### Dataset records

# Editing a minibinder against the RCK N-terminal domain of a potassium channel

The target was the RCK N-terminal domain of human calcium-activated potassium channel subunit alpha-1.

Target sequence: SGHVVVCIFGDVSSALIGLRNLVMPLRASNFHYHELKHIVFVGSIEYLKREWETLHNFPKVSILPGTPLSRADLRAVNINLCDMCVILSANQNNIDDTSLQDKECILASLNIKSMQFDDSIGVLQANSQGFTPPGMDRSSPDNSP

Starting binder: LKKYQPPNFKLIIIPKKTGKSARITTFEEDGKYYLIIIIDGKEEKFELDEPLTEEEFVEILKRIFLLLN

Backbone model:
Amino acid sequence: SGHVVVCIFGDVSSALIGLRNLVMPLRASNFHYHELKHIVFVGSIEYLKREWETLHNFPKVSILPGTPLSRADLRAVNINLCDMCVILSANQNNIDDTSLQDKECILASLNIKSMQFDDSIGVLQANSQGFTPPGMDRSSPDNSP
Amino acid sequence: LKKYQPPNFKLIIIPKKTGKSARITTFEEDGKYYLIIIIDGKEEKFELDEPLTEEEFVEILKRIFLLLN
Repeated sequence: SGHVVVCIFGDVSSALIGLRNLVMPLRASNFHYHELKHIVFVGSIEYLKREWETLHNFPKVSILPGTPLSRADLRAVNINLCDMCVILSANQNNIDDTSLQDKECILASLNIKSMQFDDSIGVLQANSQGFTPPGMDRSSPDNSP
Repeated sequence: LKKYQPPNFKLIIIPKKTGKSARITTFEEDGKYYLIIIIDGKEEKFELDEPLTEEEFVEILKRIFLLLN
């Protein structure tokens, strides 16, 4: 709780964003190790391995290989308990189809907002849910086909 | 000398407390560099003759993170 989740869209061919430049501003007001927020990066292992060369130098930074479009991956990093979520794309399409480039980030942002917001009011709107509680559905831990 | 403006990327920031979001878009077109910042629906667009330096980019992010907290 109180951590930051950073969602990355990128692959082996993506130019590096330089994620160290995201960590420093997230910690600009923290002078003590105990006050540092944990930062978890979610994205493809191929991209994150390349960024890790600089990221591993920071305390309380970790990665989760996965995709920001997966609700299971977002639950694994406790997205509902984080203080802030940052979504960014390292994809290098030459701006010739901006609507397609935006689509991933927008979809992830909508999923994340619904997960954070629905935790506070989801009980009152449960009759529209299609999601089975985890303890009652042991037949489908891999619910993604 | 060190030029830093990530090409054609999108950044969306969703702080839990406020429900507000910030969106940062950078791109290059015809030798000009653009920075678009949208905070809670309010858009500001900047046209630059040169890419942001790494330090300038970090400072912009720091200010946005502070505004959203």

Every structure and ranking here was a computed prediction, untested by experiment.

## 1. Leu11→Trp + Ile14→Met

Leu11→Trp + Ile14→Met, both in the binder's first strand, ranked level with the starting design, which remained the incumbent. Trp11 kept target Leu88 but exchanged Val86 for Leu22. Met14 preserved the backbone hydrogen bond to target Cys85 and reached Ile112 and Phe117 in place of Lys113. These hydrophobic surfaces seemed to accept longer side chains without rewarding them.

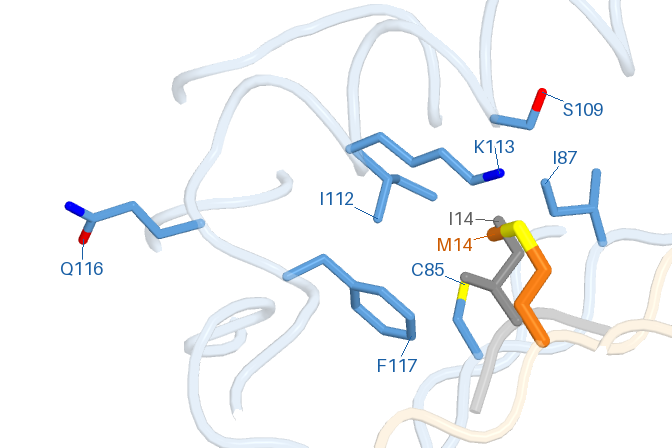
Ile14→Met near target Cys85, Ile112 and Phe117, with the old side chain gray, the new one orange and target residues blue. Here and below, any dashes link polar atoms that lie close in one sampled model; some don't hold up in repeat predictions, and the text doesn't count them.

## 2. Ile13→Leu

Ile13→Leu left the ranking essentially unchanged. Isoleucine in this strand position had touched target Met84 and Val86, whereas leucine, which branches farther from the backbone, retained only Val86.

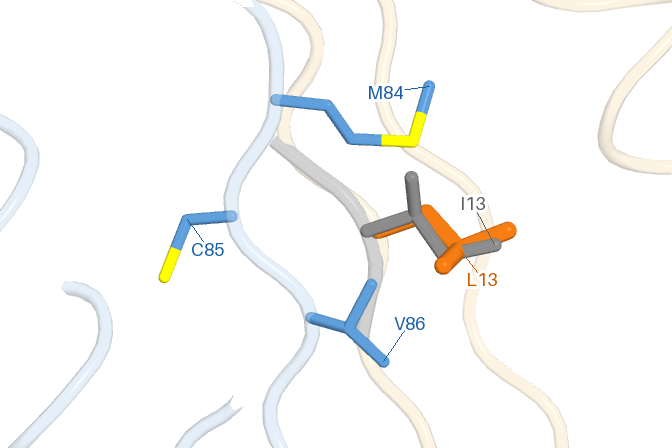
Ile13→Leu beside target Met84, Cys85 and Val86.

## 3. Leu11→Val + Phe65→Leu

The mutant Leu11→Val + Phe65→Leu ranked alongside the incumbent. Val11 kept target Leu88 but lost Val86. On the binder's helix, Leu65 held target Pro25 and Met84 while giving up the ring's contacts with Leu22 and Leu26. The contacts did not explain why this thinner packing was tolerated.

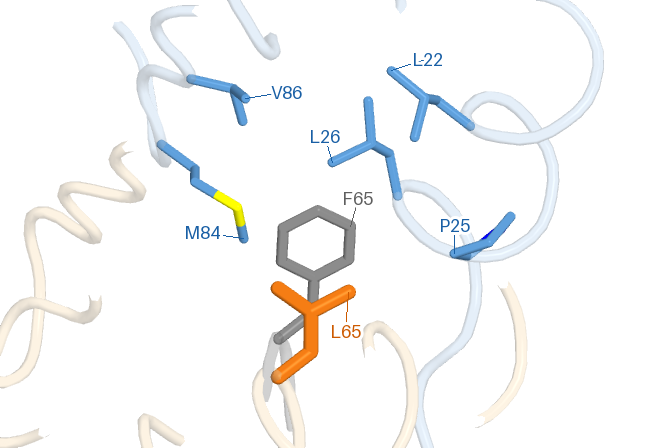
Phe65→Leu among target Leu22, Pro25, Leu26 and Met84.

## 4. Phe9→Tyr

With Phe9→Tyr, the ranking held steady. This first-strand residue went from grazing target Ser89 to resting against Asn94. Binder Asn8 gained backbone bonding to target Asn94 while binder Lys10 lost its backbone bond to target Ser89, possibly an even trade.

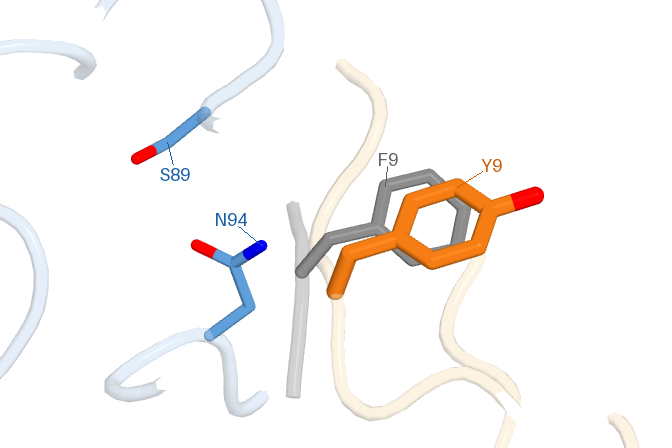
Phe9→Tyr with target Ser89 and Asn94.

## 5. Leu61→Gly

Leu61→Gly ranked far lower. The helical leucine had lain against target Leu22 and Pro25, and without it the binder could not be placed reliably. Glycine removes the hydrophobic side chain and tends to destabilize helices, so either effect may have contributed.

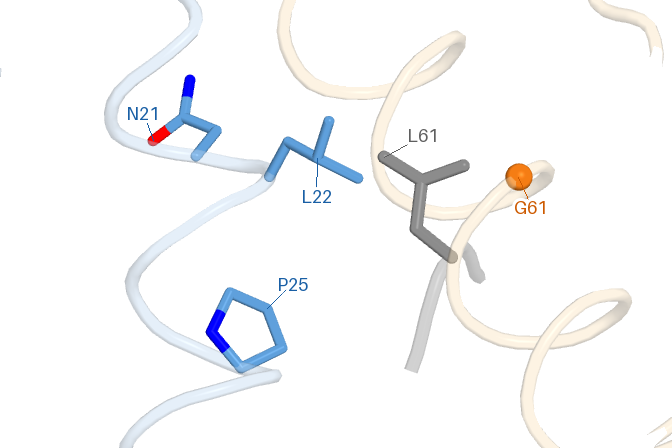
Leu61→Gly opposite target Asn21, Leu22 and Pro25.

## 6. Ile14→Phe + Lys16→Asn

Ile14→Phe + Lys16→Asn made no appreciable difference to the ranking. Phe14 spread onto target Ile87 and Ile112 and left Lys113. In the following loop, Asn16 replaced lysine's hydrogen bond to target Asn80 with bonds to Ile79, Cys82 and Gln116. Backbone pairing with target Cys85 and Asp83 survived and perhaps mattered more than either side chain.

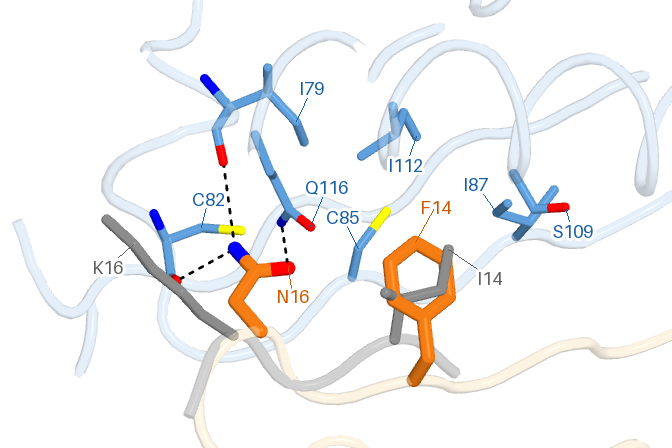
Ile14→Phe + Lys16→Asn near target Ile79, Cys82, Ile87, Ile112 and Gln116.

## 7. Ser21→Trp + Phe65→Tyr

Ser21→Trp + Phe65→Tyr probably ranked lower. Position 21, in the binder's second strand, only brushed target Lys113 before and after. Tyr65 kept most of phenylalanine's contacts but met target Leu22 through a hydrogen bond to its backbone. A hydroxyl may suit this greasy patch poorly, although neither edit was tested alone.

######

Only one stretch of the listing is wanted: the lines starting at the one with "## 5. Leu61→Gly" and ending at the one with "## 7. Ser21→Trp + Phe65→Tyr", copied exactly and free of pictures.

§ Response box:
## 5. Leu61→Gly

Leu61→Gly ranked far lower. The helical leucine had lain against target Leu22 and Pro25, and without it the binder could not be placed reliably. Glycine removes the hydrophobic side chain and tends to destabilize helices, so either effect may have contributed.

Leu61→Gly opposite target Asn21, Leu22 and Pro25.

## 6. Ile14→Phe + Lys16→Asn

Ile14→Phe + Lys16→Asn made no appreciable difference to the ranking. Phe14 spread onto target Ile87 and Ile112 and left Lys113. In the following loop, Asn16 replaced lysine's hydrogen bond to target Asn80 with bonds to Ile79, Cys82 and Gln116. Backbone pairing with target Cys85 and Asp83 survived and perhaps mattered more than either side chain.

Ile14→Phe + Lys16→Asn near target Ile79, Cys82, Ile87, Ile112 and Gln116.

## 7. Ser21→Trp + Phe65→Tyr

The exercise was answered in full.